ESSAIE ENCORECe lundi, la réouverture des musées à Perpignan a été suspendue par le tribunal administratif de Montpellier. Mais ce n'est pas la première fois qu'une décision d'un maire proche de l'extrême-droite est jugée illégale par la justice
Nicolas Bonzom

Nicolas Bonzom

L'essentiel

  • Avant la suspension de la réouverture des musées à Perpignan ce lundi, d’autres décisions de maires proches de l’extrême droite ont été retoquées par le tribunal administratif.
  • « C’est une façon de faire parler d’eux, confie le politologue Michel Crespy. Ils savent très bien qu’ils sont dans l’illégalité, ils savent très bien que cela va être interdit. »
  • Mais « si les maires RN étaient dociles, et qu’ils ne faisaient pas d’actions un peu en dehors des clous, finalement, les électeurs ne demanderaient pourquoi est-ce qu’ils sont là », explique Virginie Martin, docteure en sciences politiques.

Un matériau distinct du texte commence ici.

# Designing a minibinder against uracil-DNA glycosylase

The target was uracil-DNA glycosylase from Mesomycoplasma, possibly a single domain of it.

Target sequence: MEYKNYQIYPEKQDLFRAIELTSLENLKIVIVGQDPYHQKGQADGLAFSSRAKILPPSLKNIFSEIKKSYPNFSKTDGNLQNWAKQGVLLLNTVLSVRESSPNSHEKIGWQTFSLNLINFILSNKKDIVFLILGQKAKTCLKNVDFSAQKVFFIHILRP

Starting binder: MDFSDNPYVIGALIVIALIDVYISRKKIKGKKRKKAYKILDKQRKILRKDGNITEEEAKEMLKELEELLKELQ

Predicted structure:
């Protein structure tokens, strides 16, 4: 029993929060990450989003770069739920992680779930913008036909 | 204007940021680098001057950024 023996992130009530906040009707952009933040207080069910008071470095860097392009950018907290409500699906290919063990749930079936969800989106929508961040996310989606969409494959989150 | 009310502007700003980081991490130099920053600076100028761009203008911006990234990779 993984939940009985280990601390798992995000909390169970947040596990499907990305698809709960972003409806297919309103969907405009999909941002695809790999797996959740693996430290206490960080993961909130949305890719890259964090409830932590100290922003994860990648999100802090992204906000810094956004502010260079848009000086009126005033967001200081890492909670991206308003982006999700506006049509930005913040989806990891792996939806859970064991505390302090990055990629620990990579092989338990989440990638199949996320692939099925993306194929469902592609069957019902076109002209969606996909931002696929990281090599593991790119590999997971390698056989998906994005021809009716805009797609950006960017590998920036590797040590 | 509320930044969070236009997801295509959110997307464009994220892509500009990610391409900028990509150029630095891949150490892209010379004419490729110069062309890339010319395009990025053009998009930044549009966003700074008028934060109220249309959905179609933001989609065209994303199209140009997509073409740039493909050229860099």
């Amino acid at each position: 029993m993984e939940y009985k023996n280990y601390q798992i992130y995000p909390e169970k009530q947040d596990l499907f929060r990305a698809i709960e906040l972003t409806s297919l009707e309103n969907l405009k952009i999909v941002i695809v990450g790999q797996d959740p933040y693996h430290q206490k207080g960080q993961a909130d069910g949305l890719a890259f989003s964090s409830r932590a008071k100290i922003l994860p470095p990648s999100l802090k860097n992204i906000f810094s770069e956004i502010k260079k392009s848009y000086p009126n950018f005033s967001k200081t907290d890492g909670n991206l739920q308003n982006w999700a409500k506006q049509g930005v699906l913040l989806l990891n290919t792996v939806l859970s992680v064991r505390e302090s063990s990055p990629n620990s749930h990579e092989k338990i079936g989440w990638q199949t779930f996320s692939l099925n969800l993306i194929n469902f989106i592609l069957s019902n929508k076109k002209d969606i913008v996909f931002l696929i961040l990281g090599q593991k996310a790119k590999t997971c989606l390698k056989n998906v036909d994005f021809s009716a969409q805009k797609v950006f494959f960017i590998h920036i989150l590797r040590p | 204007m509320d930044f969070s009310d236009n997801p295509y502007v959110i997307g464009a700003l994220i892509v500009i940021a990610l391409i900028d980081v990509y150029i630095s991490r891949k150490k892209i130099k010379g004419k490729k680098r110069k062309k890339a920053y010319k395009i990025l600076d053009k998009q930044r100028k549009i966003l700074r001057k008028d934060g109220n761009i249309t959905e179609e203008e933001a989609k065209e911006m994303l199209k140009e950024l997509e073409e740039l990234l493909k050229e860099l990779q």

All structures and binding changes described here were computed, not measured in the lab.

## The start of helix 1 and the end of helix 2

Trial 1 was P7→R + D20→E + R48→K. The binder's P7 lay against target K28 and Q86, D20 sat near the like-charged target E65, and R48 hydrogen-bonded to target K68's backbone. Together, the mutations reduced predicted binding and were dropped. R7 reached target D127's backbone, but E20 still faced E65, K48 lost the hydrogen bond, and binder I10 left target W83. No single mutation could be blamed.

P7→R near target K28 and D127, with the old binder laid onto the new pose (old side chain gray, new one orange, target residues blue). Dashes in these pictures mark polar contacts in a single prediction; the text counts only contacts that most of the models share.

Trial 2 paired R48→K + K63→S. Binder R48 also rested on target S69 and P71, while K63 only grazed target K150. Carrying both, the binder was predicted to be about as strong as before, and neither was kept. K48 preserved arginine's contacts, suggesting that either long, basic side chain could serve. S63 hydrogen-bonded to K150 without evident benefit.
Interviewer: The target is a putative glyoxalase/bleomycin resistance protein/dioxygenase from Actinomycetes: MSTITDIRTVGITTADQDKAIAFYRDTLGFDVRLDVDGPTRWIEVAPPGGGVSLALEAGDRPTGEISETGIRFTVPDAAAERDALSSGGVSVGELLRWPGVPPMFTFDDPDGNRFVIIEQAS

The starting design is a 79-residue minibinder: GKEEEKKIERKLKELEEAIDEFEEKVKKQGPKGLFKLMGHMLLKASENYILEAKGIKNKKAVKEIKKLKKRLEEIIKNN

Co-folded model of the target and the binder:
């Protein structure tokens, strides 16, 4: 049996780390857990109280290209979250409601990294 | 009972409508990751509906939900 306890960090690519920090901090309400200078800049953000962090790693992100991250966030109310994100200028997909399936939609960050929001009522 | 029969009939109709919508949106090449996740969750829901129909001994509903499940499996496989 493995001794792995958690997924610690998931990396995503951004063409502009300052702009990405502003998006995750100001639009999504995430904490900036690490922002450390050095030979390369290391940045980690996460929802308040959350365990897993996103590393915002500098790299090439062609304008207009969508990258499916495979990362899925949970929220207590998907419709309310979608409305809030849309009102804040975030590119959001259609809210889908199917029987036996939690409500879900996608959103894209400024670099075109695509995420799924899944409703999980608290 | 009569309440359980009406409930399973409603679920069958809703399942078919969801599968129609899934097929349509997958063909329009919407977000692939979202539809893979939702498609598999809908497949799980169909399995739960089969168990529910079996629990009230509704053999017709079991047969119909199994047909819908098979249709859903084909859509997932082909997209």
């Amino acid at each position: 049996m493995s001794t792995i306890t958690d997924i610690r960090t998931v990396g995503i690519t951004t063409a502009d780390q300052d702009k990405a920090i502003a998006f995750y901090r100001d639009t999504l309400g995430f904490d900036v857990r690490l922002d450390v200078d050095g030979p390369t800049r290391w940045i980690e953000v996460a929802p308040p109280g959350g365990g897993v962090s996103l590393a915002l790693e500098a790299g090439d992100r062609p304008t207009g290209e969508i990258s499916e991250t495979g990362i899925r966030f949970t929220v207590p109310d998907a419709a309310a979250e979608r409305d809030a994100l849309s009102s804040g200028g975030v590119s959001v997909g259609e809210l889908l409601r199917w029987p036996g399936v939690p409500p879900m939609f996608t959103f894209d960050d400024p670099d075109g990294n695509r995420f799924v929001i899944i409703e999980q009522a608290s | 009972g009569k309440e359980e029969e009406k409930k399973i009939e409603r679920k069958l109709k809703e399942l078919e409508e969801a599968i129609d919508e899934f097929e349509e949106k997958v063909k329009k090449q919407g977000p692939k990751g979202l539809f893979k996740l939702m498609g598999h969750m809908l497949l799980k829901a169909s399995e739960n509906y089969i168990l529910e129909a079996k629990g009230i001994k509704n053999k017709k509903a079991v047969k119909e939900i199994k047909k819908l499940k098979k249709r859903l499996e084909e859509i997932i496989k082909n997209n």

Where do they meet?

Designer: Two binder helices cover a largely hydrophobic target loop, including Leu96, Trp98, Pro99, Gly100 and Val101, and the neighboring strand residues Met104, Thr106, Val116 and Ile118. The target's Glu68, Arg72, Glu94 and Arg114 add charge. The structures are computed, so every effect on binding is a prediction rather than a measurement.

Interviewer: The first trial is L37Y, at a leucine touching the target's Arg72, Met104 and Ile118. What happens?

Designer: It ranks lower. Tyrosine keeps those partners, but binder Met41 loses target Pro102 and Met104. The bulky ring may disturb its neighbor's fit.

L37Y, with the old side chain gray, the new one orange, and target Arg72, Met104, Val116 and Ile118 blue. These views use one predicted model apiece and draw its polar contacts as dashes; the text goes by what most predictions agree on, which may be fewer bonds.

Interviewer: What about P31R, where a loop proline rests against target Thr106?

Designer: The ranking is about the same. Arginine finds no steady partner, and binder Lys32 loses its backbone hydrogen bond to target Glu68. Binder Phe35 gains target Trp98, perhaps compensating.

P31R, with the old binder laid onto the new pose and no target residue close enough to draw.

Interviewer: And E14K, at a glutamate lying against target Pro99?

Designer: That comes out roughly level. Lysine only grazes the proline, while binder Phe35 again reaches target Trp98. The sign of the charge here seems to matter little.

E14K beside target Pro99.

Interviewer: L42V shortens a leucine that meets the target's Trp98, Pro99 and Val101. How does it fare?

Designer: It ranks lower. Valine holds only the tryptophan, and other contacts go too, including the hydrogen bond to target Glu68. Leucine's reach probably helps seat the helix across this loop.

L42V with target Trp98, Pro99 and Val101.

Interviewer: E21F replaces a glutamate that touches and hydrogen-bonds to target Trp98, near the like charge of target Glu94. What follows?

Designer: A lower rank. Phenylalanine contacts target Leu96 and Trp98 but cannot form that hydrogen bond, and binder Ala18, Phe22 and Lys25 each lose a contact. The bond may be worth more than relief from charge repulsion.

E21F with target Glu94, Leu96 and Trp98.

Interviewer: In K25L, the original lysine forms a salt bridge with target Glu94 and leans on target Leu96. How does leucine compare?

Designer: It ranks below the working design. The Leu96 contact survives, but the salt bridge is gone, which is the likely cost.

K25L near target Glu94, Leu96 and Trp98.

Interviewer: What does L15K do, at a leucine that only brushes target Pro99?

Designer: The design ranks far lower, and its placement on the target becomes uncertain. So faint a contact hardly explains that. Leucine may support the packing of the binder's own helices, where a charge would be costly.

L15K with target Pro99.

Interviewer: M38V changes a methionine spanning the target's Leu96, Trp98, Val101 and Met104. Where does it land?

Sans surprise, l’ouverture de quatre musées à Perpignan (Pyrénées-Orientales), décidée par Louis Aliot (RN), en dépit des règles en vigueur pour lutter contre le Covid-19, a été retoquée ce lundi par le tribunal administratif de Montpellier (Hérault). En novembre, l’élu avait essuyé un revers de la même instance, alors qu’il avait autorisé les commerces à rouvrir. Un insuccès qu’il avait partagé avec Robert Ménard (divers), un habitué des bancs du tribunal administratif, qui avait bravé le même interdit à Béziers.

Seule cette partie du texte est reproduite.